时间:2021-06-14 13:02:42 征文 我要投稿

我的木匠父亲征文

  在我出生的那一年,刚出道的父亲亲自给我——她的长女精心设计、制作了一把木椅:椅子前部有一个雕刻着漂亮的菱形图案的靠板,可以让我将胳膊放在上面玩玩具、吃饭等;靠板前端的上方则装了一根横木,横木上装了一排竹筒做的可以拨弄玩耍的小环——这就是我的玩具了;椅子的座位上则留了一个很方便的小孔。这把椅子既结实、安全,又美观、实用,更小巧玲珑(回想起来,它不只是一个工具,更像一个玩具或木雕艺术品)。它不但陪我度过了我的幼年,还在以后的十几年间继续为我的三个弟妹服务,直到最小的妹妹也长到再也坐不进去后,它才真正退役,被放在楼上的角落里,几乎被人遗忘了。十几年前,我在老家的弟弟、妹妹相继结婚生子,这把椅子又重被起用。去年,我弟弟的小儿子也出生了,虽然已经有了一个漂亮的童车,但偶尔也还会坐一下这把椅子——这把已经40岁服务了两代人的椅子。每当此时,知道这把椅子历史的人总会感叹一番。

我的木匠父亲征文

  父亲经常为大队做木工活。大队每隔一段时间,就会宰羊给所有的匠人们打牙祭。每当这一天晚上,父亲总是很高兴、很自豪地给我们端回来一碗羊肉。我们叫他一起吃,他总是说:“我们在大队吃过了,这是分回家的。”然后,父亲就在一旁很幸福、很满足地看着我们把羊肉吃光。多年后我才无意中得知,其实,当年匠人们在打牙祭时都舍不得吃羊肉,只是尝一尝就算了;有时分得少了,就连尝一尝也舍不得就全部端回家去了。

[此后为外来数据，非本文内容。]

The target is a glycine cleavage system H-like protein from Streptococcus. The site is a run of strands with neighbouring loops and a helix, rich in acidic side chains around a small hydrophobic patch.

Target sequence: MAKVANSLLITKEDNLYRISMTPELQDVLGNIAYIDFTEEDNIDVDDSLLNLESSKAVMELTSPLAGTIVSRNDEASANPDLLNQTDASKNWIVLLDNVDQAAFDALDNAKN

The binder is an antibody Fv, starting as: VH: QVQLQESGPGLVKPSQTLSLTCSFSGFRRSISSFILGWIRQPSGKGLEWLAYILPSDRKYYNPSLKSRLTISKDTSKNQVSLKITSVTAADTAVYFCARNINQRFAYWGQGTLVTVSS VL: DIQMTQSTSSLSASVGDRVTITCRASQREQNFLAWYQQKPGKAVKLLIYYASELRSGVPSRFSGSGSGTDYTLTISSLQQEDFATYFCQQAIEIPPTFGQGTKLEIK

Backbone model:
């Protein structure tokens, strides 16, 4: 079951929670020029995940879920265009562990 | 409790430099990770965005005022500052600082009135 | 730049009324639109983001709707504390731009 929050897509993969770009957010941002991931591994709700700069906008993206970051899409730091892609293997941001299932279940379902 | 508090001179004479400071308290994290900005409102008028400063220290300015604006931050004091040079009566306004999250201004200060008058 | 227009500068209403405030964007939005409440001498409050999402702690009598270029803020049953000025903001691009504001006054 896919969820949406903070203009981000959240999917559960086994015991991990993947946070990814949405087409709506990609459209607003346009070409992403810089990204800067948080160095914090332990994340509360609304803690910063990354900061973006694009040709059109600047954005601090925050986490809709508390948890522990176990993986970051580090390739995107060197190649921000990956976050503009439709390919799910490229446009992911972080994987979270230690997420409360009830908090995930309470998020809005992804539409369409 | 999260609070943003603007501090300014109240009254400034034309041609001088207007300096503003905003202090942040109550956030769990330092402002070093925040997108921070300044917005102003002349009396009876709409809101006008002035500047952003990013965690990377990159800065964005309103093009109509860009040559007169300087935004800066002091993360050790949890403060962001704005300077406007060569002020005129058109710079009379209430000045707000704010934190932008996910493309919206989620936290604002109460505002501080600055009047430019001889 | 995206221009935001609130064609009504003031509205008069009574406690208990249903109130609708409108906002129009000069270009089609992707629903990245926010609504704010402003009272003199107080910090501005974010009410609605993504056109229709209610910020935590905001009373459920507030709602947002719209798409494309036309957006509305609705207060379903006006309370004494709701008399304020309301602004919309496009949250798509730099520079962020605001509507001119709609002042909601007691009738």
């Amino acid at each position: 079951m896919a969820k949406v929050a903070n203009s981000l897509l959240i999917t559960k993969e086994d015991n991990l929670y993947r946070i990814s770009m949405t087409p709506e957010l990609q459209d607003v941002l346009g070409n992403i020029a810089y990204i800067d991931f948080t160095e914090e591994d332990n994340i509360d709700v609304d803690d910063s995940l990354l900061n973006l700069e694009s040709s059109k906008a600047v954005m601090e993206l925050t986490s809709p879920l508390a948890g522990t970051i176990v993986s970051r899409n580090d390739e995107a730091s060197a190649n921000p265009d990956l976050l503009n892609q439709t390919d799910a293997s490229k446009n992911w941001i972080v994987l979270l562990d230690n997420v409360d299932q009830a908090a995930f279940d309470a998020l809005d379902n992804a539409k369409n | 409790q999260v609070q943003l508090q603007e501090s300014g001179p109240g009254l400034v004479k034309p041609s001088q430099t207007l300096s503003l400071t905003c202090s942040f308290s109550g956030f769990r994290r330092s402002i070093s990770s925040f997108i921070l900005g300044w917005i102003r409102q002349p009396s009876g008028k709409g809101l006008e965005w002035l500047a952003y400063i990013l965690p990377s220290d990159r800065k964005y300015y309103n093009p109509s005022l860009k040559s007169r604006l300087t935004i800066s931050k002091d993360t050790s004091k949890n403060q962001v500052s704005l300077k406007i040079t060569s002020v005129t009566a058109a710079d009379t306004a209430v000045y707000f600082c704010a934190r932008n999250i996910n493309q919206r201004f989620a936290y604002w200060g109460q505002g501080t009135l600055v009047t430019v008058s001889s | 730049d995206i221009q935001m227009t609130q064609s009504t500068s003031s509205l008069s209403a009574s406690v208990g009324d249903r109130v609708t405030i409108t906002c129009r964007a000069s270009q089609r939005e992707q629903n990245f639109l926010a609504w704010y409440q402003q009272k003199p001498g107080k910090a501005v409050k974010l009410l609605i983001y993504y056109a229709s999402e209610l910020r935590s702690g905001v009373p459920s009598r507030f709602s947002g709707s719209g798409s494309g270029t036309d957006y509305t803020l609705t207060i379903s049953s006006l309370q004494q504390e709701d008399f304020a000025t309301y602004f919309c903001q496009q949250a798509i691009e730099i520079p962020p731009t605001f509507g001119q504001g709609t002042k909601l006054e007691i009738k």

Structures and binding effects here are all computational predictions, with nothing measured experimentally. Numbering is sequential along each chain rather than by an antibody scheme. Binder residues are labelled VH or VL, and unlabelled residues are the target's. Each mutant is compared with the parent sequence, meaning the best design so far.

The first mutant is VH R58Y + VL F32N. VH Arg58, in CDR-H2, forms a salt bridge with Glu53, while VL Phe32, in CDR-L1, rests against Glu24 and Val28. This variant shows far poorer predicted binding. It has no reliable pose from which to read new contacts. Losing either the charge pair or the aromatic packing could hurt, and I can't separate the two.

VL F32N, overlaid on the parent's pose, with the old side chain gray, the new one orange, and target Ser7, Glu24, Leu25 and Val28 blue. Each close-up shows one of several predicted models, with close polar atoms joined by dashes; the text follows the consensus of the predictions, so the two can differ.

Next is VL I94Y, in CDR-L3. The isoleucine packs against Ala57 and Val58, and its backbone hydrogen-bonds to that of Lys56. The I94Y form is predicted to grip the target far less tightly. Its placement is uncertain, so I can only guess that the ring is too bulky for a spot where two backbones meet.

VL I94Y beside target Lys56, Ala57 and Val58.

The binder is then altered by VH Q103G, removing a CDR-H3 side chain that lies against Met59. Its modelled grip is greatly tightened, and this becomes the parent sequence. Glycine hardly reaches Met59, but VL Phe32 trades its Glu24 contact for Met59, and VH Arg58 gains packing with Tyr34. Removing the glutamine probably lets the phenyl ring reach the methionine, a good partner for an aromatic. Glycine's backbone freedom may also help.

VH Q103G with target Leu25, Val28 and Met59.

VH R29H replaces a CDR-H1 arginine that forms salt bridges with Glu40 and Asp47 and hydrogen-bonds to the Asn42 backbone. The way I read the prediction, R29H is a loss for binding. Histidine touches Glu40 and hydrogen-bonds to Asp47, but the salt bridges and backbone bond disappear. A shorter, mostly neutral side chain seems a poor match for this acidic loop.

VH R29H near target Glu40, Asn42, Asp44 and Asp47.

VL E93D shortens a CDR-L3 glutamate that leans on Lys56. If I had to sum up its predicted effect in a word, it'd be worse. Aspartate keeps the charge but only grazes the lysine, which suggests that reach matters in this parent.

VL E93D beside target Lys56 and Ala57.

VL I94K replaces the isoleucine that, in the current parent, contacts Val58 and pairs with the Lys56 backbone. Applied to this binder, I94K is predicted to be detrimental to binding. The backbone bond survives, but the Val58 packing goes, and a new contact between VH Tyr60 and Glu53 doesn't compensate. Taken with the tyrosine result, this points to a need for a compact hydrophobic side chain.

父亲就是这样,在吃粮紧张的那些年,他总是吃到半饱就放下碗说吃饱了,等看到大家都吃饱了还有剩余后才又继续吃。年少的我们不懂事,有时问父亲:“你不是说已经吃饱了吗?怎么又在吃?”父亲就嘿嘿笑一笑说:“我本来是吃饱了的,不吃也可以了;但既然剩下了,总要把它吃完嘛!”后来我家生活好过了,但父亲的这个习惯还一直保留着,有什么好吃的,他总是最后一个品尝,还经常习惯性地问一句:“多不多啊?要是不多我就不吃了。”父亲还经常假装说不喜欢吃或牙齿不好咬不动,只有在看到大家都有份时才说:“那好,我也尝一尝。”

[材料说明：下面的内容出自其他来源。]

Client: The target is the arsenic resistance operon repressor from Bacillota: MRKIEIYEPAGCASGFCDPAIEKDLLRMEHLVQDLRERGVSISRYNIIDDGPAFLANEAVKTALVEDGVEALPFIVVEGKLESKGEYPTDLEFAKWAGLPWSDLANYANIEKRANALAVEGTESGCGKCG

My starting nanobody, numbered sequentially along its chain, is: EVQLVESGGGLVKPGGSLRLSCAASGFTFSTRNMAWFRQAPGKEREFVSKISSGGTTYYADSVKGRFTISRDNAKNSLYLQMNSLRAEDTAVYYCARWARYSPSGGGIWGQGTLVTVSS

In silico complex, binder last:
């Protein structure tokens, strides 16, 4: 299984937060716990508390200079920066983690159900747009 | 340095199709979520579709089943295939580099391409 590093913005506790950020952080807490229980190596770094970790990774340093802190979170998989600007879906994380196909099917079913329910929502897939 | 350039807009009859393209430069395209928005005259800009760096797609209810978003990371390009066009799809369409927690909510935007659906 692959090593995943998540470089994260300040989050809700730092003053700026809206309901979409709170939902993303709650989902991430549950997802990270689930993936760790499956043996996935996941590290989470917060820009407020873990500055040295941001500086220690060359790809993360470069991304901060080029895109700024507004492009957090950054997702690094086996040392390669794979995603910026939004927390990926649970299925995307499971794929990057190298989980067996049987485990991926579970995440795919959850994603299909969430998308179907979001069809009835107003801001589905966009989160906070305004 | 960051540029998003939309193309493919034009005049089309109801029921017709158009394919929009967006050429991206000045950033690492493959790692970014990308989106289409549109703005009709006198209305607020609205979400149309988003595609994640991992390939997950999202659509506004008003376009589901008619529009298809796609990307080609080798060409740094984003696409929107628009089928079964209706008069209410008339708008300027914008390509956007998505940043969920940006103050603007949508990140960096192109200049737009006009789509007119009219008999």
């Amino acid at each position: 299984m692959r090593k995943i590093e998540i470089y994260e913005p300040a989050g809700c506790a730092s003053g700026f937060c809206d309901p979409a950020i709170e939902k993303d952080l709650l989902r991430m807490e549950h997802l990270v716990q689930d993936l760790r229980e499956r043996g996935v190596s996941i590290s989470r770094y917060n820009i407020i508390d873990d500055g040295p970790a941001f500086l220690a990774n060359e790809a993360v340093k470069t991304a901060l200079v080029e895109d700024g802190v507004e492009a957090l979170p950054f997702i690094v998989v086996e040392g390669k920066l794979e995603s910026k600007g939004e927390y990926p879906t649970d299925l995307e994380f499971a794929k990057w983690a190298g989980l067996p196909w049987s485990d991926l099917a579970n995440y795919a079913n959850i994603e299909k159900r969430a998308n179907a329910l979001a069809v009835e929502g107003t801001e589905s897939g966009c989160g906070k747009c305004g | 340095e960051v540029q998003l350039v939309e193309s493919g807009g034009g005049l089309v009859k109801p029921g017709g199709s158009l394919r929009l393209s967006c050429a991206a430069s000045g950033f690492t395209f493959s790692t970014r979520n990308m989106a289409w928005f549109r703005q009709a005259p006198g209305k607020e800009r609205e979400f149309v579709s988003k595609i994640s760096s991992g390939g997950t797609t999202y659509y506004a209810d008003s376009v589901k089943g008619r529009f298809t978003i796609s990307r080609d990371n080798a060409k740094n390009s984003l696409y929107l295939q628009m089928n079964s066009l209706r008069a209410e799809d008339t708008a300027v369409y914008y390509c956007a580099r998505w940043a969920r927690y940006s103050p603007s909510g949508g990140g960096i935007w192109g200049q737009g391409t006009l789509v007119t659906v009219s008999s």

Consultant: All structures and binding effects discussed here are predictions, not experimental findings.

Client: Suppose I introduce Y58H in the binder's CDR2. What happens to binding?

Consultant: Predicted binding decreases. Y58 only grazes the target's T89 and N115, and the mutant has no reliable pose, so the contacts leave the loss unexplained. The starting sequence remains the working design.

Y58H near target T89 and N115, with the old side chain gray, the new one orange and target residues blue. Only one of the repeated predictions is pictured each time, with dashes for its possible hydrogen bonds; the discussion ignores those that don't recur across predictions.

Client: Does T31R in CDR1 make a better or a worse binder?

  不知是做木工要求精细的原因使我父亲的性子特别慢,还是因为我父亲的性子特别慢,所以他做木工时总是特别精细。我现在还能想起父亲眯着一只眼睛用拇指和食指捏住墨线提起又弹下时神情专注的样子。“慢工出细活”是我父亲自嘲时常说的一句话,也是他对自己和家人的严格要求。他把这句话不仅用在木工上,也用在农活上。比如在挖地尤其是在挖播种玉米、小麦、土豆等的梁垅时,别人都是目测大致端正即可,父亲则非要拿木桩和绳子在两端测量端正后再挖,挖好后如果发现哪里不够端正,还要整平重新挖过;在插水稻秧苗时更是比了又比量了又量再插,插完后如果发现哪一株秧苗歪了,还要拔出来重新插过,务求行行端正、美观,这些都是他多年来做木匠弹墨线留下的职业习惯。不可否认,父亲做的农活虽然慢些,但长出来的庄稼确实非常整齐、漂亮,让人赏心悦目。父亲不仅严格要求自己,还严格要求我们做事不要一味求快,不要粗心大意,凡事要多检查,多纠正。在父亲的教育和要求下,我小时候做作业都习惯检查后再交,现在就连,发手机短信也是写完后检查再三才发出去,生怕出现错别字对别人不恭。我在电脑上打字时也通常是看着屏幕打,一旦发现打错,随时纠正,打完后还要再三检查。这样,速度虽然比较慢一些,但也大大降低了出错率,虽不能确保万无一失,但也不致错漏百出。也许我凡事精益求精、追求完美的习惯就是从我父亲这儿来的吧。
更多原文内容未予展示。